L'évolution du leadership a également joué un rôle clé dans la conduite de cette expansion transformative. Lars Magnus Ericsson, le fondateur visionnaire, a commencé à se retirer progressivement de la gestion quotidienne autour du tournant du siècle, prenant sa retraite complète en 1901. Il a transféré le leadership à une nouvelle génération de dirigeants, dont Axel Boström et plus tard Hemming Johansson, qui étaient habiles à gérer une entreprise industrielle internationale en rapide croissance. Ces dirigeants ont continué à souligner l'engagement indéfectible du fondateur envers la qualité de l'ingénierie et l'innovation des produits tout en adoptant simultanément des stratégies plus sophistiquées pour l'efficacité de la fabrication, la finance mondiale et la logistique complexe. L'entreprise est passée d'un atelier dirigé techniquement, bien que très réussi, à une multinationale gérée de manière professionnelle, capable d'entreprendre des projets d'infrastructure à grande échelle et pluriannuels à travers des paysages culturels et économiques divers. Cette maturation organisationnelle a été cruciale pour soutenir la croissance et gérer la complexité d'une opération véritablement mondiale, passant du génie individuel à l'excellence institutionnalisée.

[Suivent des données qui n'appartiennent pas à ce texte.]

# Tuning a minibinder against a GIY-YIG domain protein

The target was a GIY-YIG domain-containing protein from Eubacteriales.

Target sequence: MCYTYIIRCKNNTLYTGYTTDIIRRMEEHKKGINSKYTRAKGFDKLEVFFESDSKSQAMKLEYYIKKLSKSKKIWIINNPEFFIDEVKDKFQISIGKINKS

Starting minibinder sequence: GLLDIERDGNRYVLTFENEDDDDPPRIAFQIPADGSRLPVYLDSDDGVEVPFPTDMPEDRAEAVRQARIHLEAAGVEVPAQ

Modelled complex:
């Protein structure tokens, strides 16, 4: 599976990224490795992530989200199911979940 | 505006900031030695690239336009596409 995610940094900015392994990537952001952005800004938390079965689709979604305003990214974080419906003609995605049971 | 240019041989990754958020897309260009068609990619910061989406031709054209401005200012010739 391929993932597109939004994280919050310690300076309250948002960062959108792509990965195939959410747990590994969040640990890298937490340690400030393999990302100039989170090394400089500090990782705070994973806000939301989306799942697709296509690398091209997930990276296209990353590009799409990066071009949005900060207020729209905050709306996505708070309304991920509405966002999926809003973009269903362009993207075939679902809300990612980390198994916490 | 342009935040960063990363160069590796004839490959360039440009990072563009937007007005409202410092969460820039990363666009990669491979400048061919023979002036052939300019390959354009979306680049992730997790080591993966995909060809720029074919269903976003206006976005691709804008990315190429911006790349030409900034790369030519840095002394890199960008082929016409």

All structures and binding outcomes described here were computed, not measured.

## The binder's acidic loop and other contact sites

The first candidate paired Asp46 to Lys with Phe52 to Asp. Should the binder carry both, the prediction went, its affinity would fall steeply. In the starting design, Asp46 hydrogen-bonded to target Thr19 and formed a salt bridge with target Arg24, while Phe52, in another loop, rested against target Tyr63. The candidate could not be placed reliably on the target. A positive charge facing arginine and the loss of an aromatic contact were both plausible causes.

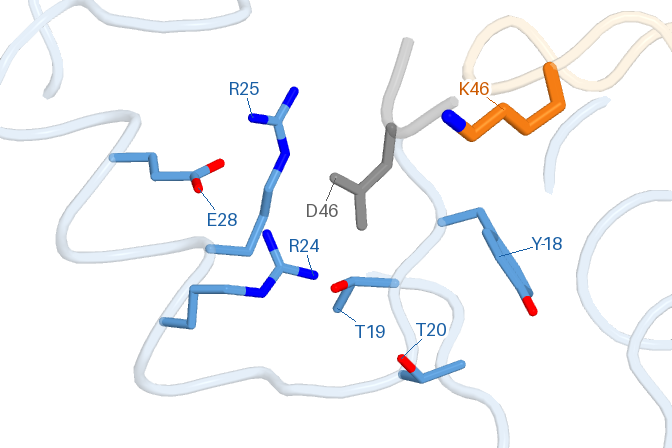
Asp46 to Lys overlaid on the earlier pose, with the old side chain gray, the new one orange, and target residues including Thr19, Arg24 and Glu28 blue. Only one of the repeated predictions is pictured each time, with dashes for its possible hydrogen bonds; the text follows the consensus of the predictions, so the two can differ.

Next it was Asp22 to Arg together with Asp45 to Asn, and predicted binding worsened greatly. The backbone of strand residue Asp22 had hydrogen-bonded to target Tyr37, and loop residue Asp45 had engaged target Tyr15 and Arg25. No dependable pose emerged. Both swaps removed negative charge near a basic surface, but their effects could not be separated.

Au début des décennies du 20ème siècle, Ericsson s'était fermement établi comme un acteur majeur sur le marché mondial des télécommunications fixes. Sa marque était synonyme de qualité, de fiabilité et d'innovation à travers les continents. Le vaste réseau de filiales internationales, d'installations de fabrication et de bureaux de vente, couplé à un investissement continu dans la recherche et le développement, a assuré qu'Ericsson ne se contentait pas de réagir aux tendances de l'industrie, mais les façonnait activement grâce à ses contributions technologiques et à ses entrées stratégiques sur le marché. Cette approche globale des infrastructures de télécommunications, allant des équipements d'abonnés sophistiqués aux systèmes de centraux avancés et aux technologies de transmission longue distance, a fourni une plateforme robuste pour une croissance soutenue et a positionné l'entreprise de manière puissante pour la prochaine vague d'évolution technologique, y compris les avancées dans la téléphonie longue distance et l'essor éventuel des communications sans fil au milieu du siècle. La main-d'œuvre d'Ericsson était passée de quelques centaines d'employés dans les années 1890 à plus de 5 000 au début des années 1920, reflétant son expansion mondiale monumentale et son succès industriel.